**TASK PROMPT:** If a line of the material contains "What", copy it.

◇ ◇ ◇

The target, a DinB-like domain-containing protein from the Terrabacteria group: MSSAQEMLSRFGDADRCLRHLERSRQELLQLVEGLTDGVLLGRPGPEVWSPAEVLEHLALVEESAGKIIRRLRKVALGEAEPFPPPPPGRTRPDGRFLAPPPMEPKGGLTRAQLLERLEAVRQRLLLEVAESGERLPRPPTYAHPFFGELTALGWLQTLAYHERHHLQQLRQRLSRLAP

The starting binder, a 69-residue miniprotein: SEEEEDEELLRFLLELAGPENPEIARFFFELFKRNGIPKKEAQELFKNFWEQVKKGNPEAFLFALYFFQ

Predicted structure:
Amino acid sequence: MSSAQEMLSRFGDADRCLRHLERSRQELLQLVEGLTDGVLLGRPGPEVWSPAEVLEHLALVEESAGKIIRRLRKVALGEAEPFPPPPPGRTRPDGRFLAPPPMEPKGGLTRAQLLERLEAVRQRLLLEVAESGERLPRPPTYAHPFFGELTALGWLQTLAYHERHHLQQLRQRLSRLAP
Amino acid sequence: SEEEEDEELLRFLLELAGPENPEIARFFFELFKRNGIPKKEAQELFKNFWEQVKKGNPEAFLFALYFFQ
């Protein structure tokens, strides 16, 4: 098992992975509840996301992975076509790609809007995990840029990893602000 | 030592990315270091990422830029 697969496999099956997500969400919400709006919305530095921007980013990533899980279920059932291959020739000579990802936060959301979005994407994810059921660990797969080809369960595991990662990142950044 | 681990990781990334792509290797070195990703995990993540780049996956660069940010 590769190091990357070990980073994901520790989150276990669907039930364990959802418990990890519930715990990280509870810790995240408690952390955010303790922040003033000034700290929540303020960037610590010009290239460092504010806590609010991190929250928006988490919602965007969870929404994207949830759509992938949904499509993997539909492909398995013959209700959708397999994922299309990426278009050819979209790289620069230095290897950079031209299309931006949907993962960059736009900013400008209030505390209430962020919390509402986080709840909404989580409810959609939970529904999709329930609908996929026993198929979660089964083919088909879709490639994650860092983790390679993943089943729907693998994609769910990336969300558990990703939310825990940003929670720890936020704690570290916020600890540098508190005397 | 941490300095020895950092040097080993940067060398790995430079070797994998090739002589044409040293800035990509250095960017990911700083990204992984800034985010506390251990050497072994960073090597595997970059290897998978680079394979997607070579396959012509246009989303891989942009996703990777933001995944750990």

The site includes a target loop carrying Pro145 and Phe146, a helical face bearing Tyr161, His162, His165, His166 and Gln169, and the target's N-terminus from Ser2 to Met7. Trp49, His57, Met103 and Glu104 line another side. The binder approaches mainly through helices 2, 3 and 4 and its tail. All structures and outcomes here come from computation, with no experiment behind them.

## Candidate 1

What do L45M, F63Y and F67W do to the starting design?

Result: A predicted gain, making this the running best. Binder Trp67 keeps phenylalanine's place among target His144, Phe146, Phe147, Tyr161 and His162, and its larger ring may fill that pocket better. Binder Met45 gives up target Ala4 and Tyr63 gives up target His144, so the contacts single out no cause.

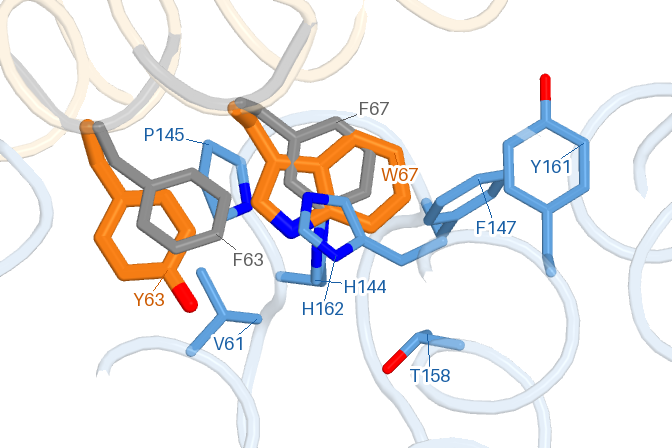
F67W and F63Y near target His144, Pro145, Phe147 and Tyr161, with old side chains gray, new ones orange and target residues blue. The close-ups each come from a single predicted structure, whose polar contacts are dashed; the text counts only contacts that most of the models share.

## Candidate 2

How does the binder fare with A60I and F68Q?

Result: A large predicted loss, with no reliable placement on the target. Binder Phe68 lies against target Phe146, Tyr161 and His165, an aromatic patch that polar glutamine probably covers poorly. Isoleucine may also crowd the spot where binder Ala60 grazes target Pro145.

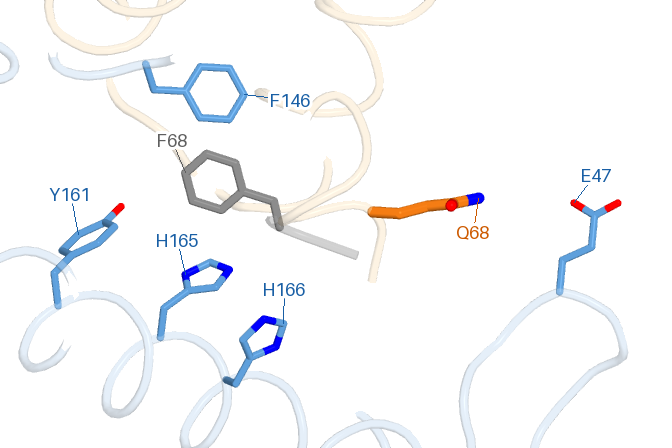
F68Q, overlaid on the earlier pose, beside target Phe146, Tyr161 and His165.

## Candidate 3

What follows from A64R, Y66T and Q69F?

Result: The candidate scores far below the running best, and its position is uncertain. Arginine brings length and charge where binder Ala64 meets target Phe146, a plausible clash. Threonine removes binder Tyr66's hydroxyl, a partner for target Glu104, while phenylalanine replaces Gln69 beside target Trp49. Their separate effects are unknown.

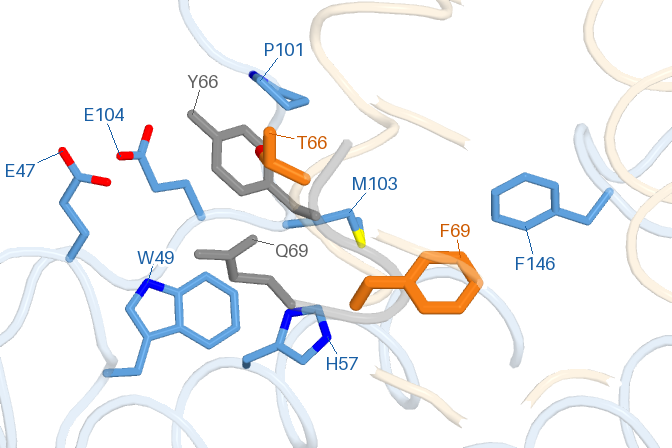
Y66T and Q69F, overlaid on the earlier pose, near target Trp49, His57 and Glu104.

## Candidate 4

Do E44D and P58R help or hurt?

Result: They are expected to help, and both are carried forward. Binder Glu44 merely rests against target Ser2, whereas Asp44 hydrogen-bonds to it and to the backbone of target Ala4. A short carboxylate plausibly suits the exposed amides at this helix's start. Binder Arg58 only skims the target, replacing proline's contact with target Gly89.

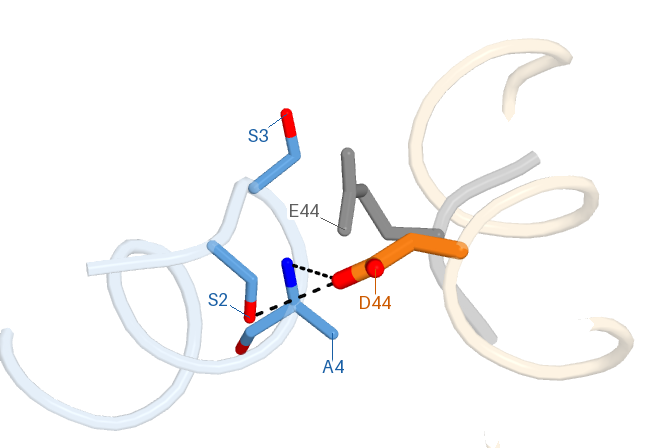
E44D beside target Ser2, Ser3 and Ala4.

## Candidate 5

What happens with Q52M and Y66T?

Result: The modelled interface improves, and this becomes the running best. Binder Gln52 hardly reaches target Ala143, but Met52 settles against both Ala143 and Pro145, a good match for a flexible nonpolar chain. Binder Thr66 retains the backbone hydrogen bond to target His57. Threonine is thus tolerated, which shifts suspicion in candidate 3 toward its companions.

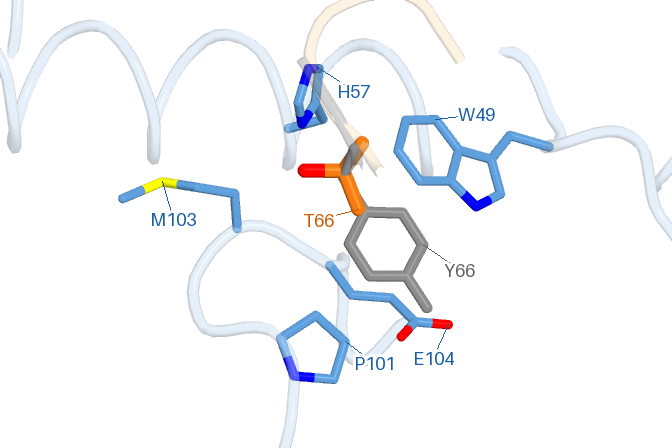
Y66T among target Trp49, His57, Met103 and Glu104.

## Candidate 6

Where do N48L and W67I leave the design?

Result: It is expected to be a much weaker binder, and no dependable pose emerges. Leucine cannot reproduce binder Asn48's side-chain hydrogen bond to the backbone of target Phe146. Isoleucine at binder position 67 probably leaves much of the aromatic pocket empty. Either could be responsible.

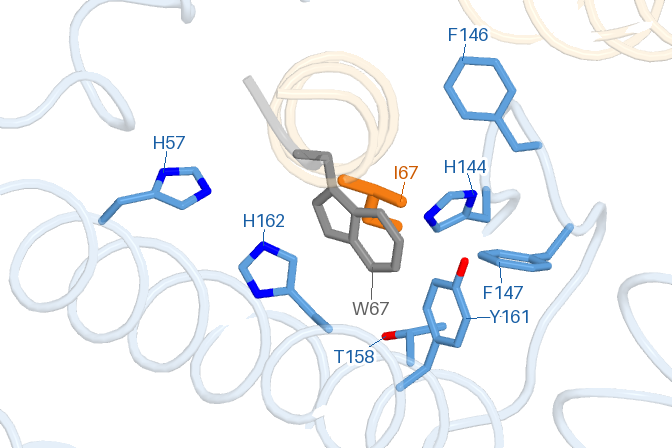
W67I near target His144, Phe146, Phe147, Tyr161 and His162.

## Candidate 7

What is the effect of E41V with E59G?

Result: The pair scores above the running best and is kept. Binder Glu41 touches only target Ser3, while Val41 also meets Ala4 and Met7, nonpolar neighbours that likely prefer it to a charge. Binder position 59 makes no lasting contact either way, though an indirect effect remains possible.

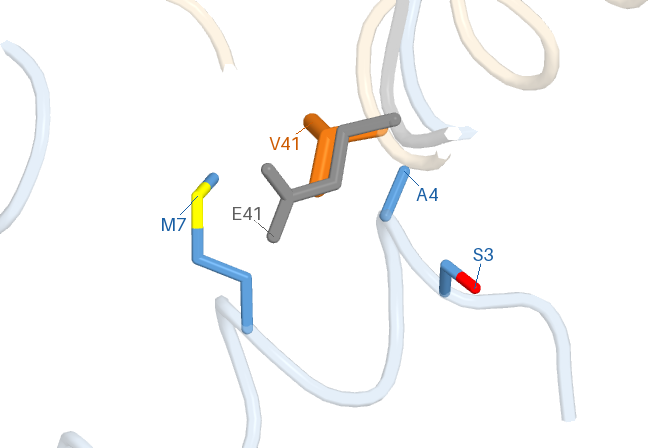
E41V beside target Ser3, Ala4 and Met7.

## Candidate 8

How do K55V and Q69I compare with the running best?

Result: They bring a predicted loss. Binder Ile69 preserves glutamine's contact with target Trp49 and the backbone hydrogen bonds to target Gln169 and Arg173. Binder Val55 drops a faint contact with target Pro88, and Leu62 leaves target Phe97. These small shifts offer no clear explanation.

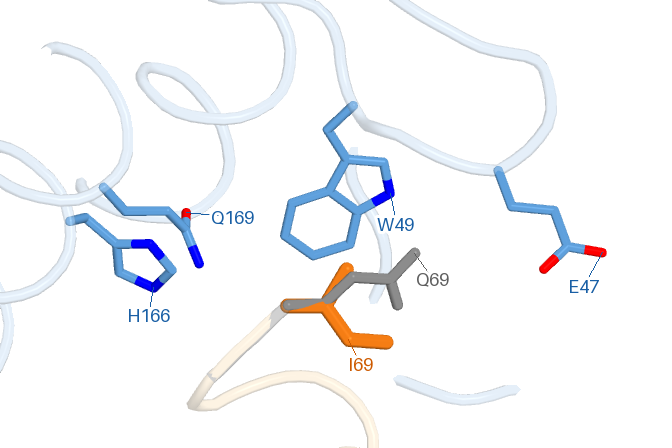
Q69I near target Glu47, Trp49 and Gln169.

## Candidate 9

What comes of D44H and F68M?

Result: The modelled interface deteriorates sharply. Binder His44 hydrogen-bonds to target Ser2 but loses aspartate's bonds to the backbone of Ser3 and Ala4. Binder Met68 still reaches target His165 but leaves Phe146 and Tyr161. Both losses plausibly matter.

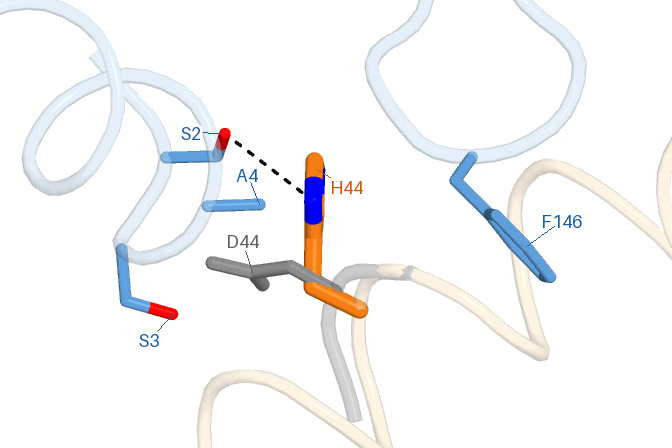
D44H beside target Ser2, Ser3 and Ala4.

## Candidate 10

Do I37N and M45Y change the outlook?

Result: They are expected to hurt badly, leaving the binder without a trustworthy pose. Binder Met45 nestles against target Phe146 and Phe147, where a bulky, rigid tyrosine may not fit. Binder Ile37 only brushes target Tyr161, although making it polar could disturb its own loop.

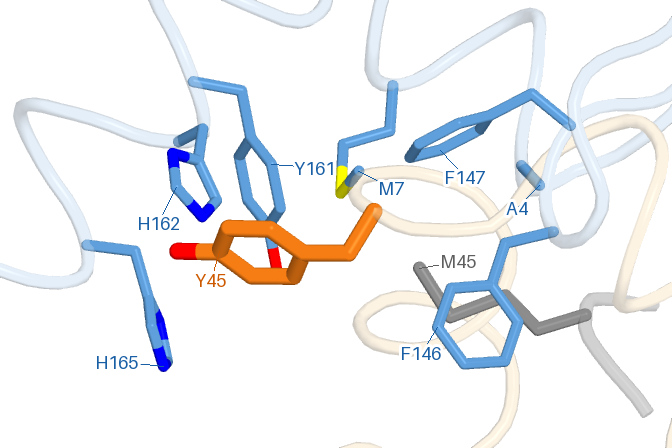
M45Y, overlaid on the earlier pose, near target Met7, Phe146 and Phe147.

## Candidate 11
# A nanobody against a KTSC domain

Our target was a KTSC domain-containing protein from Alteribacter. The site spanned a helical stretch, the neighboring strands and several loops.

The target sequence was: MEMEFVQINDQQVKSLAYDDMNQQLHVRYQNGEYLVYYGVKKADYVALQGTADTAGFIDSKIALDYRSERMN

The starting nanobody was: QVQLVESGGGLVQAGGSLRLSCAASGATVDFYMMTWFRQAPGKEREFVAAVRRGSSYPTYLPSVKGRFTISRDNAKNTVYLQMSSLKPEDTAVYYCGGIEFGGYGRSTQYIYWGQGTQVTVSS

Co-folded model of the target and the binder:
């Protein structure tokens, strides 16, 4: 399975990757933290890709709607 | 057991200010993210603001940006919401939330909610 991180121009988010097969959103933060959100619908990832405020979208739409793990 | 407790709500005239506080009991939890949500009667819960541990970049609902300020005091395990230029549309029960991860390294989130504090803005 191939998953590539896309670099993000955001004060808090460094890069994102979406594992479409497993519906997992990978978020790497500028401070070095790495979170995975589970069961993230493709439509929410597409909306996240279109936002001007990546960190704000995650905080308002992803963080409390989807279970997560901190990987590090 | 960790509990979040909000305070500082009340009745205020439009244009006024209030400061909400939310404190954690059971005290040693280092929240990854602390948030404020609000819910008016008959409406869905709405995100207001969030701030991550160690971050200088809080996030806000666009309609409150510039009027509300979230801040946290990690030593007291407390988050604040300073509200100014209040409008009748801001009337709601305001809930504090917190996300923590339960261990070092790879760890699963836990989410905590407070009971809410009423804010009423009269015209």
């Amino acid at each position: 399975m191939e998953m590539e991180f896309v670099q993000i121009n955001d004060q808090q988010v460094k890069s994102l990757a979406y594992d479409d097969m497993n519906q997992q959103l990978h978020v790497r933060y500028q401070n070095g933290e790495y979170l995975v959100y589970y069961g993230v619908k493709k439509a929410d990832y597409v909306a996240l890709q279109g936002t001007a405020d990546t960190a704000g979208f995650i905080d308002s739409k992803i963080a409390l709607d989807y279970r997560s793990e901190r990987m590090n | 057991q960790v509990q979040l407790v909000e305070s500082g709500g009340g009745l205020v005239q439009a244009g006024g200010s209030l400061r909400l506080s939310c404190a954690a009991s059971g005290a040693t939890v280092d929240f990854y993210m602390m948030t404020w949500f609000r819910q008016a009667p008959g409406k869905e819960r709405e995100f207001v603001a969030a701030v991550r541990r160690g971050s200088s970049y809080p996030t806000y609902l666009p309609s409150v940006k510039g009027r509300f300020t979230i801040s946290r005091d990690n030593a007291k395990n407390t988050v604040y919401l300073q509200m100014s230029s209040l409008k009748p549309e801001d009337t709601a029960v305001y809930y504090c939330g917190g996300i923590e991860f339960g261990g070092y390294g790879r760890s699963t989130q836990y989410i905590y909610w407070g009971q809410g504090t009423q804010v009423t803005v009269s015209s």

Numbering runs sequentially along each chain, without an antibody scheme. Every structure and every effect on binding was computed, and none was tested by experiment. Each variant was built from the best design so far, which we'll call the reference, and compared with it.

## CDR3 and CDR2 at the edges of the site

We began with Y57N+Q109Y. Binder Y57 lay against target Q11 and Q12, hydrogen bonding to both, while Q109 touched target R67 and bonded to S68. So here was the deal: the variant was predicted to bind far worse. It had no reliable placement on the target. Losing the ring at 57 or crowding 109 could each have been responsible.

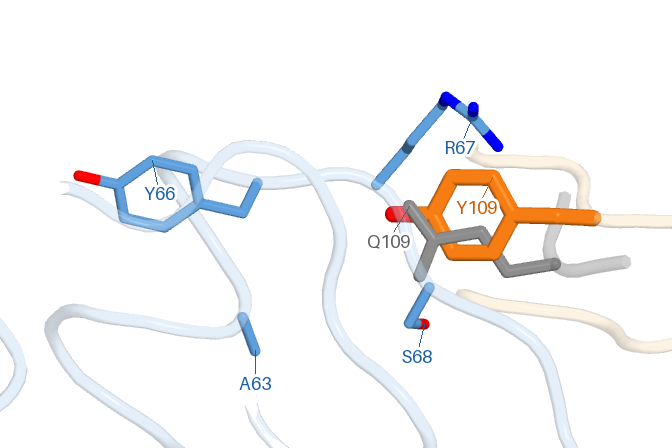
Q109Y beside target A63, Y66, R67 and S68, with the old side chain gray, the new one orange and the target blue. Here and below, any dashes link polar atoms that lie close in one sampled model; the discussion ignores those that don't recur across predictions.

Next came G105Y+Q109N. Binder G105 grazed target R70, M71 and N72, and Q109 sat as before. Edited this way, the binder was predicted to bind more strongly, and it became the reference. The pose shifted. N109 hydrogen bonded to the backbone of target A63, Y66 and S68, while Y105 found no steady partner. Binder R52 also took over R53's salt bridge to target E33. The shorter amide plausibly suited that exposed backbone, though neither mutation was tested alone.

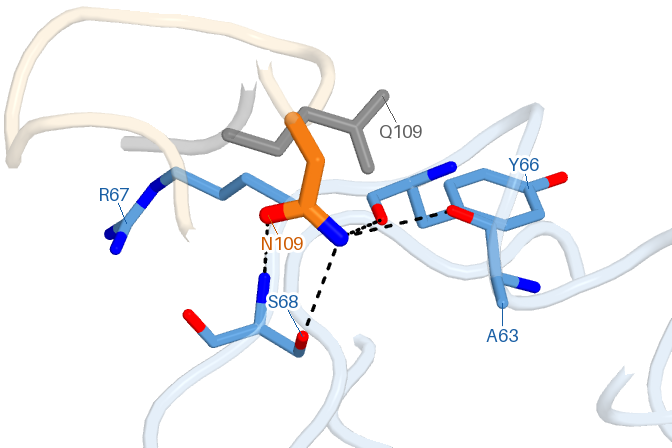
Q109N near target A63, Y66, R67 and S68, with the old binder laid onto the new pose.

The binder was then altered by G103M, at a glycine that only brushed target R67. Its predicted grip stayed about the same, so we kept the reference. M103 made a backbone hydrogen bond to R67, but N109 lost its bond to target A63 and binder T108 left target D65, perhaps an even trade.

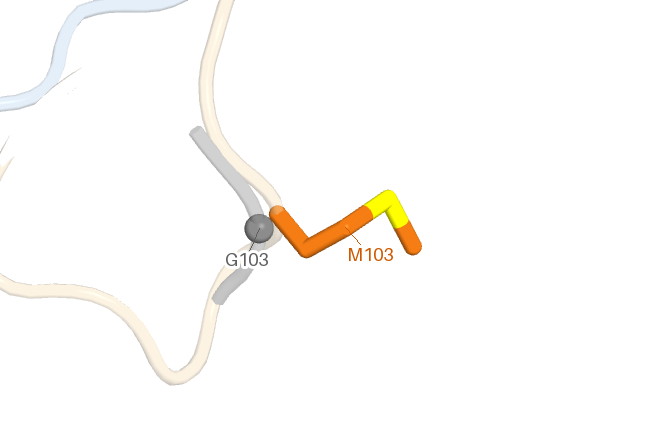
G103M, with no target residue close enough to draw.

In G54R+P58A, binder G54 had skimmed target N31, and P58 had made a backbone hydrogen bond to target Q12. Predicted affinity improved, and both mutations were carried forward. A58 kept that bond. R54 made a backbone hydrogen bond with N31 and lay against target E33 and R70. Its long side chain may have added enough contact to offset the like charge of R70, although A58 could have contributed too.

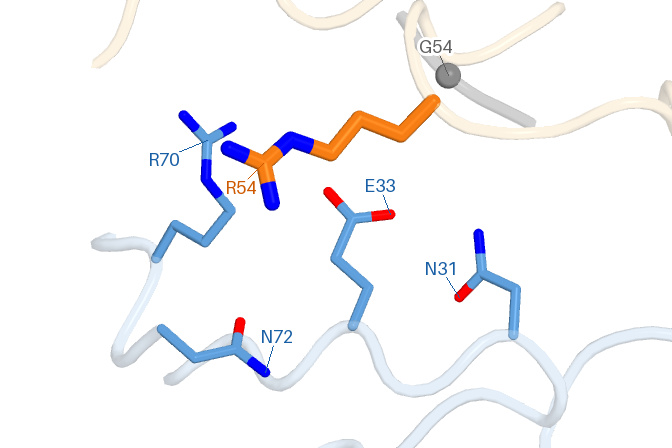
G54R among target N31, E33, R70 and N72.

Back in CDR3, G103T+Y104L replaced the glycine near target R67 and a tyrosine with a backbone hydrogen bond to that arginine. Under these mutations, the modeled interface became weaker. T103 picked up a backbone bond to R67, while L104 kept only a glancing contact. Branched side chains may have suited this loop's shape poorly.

◇ ◇ ◇

**RESULT BELOW:**
What do L45M, F63Y and F67W do to the starting design?
What follows from A64R, Y66T and Q69F?
What happens with Q52M and Y66T?
What is the effect of E41V with E59G?
What comes of D44H and F68M?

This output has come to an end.